Resonant interactions from dynamical perturbers on generic orbits around an extreme mass ratio inspiral

TL;DR

This paper investigates how third-body perturbations near resonance affect EMRI gravitational wave signals, finding that while they don't drastically alter dynamics, they can cause detectable phase shifts important for waveform modeling.

Contribution

The study extends existing formalism to include general outer body orbits and multiple resonances, providing a comprehensive analysis of perturbations in EMRIs.

Findings

No significant dynamical changes beyond perturbative corrections.

Potential for large phase shifts (~0.1 radian) in waveforms.

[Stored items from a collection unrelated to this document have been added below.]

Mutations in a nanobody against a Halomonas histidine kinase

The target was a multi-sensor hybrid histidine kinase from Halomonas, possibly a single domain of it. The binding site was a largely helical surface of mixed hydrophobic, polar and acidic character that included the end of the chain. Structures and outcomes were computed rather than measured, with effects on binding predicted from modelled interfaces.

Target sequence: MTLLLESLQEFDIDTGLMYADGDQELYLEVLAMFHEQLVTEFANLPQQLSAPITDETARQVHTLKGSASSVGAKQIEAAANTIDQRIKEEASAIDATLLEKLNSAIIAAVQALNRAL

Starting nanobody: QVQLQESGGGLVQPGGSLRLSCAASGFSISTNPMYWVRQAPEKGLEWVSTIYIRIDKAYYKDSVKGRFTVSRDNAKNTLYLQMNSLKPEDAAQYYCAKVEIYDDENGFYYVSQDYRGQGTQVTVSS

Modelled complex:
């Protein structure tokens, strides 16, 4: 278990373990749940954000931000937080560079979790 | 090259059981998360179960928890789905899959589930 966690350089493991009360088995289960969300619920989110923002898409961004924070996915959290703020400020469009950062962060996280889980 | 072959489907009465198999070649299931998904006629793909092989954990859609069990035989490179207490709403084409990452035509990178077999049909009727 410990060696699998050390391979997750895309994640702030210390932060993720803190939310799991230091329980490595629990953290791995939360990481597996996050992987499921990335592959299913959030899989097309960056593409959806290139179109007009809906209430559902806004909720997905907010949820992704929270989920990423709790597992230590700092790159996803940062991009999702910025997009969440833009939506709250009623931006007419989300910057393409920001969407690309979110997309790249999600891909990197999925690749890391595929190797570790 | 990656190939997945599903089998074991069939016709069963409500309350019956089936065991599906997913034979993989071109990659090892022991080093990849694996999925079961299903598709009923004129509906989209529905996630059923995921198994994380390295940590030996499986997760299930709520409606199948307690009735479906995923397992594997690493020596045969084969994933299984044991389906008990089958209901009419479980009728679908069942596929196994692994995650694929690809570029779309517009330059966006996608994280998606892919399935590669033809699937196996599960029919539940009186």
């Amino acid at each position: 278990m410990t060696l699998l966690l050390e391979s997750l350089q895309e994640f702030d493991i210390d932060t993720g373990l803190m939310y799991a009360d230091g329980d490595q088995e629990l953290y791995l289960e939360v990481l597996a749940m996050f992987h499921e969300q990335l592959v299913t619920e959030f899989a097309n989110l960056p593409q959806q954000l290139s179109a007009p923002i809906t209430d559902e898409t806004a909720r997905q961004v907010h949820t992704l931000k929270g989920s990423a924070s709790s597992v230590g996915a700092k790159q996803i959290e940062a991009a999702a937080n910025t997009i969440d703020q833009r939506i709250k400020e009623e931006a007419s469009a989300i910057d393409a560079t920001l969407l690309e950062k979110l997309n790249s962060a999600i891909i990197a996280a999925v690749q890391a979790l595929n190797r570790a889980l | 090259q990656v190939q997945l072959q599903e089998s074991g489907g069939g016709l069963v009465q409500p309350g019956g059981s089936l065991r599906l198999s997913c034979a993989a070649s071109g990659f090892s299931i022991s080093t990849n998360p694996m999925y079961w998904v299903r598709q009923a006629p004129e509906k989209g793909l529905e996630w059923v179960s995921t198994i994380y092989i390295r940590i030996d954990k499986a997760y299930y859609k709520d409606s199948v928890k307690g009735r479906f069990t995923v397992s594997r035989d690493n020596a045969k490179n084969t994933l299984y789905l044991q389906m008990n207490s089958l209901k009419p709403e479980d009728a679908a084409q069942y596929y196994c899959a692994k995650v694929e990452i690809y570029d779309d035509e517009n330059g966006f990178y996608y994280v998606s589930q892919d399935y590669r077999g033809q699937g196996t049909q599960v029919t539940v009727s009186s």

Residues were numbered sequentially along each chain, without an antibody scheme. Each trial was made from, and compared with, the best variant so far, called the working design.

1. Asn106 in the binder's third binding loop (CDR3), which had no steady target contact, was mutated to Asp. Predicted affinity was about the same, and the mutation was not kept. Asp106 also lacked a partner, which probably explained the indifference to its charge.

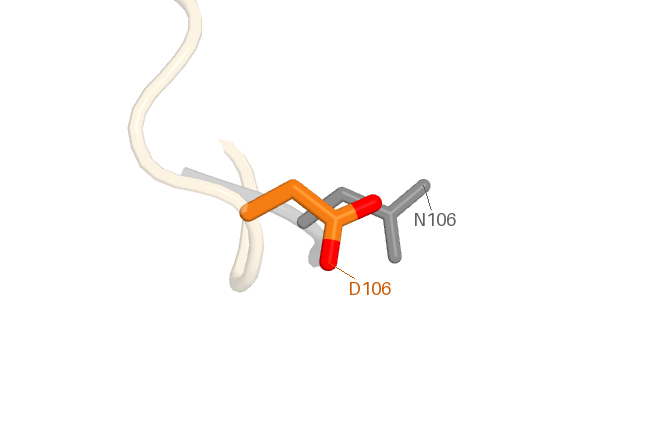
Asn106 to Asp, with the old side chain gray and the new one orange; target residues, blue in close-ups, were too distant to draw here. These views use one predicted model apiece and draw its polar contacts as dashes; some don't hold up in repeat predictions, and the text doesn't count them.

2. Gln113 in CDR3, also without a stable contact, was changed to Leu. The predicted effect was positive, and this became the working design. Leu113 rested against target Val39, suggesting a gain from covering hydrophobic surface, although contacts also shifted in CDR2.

Formalism is robust for various resonant interactions.

Abstract

Extreme mass-ratio inspirals (EMRIs) are binary systems where a compact object slowly inspirals into its much larger compact partner. Since we anticipate such systems to exist within and be dynamically influenced by the galactic center environment, we expect them to be instrumental in studying these environments and testing our theories of gravity in the strong field regime. The gravitational waves associated with the EMRI motion fall within the mHz regime, making them target sources for future space-based detectors. However, because of the crowded nature of these galactic centers, these EMRIs could be perturbed by other nearby orbiting bodies. In this work, we analyze potential perturbations in EMRIs due to a third-body perturber near resonance. We use the formalism and code tools developed in the previous paper in this series [Silva \& Hirata, {\slshape Phys. Rev. D} {\bfseries 106}:084508 (2022)] and expand them to account for a general outer body orbit, allowing for multiple resonant interactions within an orbit and across a variety of SMBH spins. We find that, after investigating nearly 142,000 resonant interactions across a restricted set of 180 different simulated orbit systems, none cause changes to the EMRI dynamics beyond a perturbative correction, but could lead to potentially large changes in the phase of the waveform of order 0.1 radian. Detectable phase changes in the waveform induced by third-body perturbers could be a common occurrence and will require careful consideration for developing accurate EMRI waveform models. This analysis suggests that our formalism and pipeline are robust enough to handle a wide variety of resonances from various perturbing orbit configurations around the EMRI, which will aid in developing more accurate waveform models to better probe galactic center environments and test theories of gravity using gravitational wave observations of EMRIs.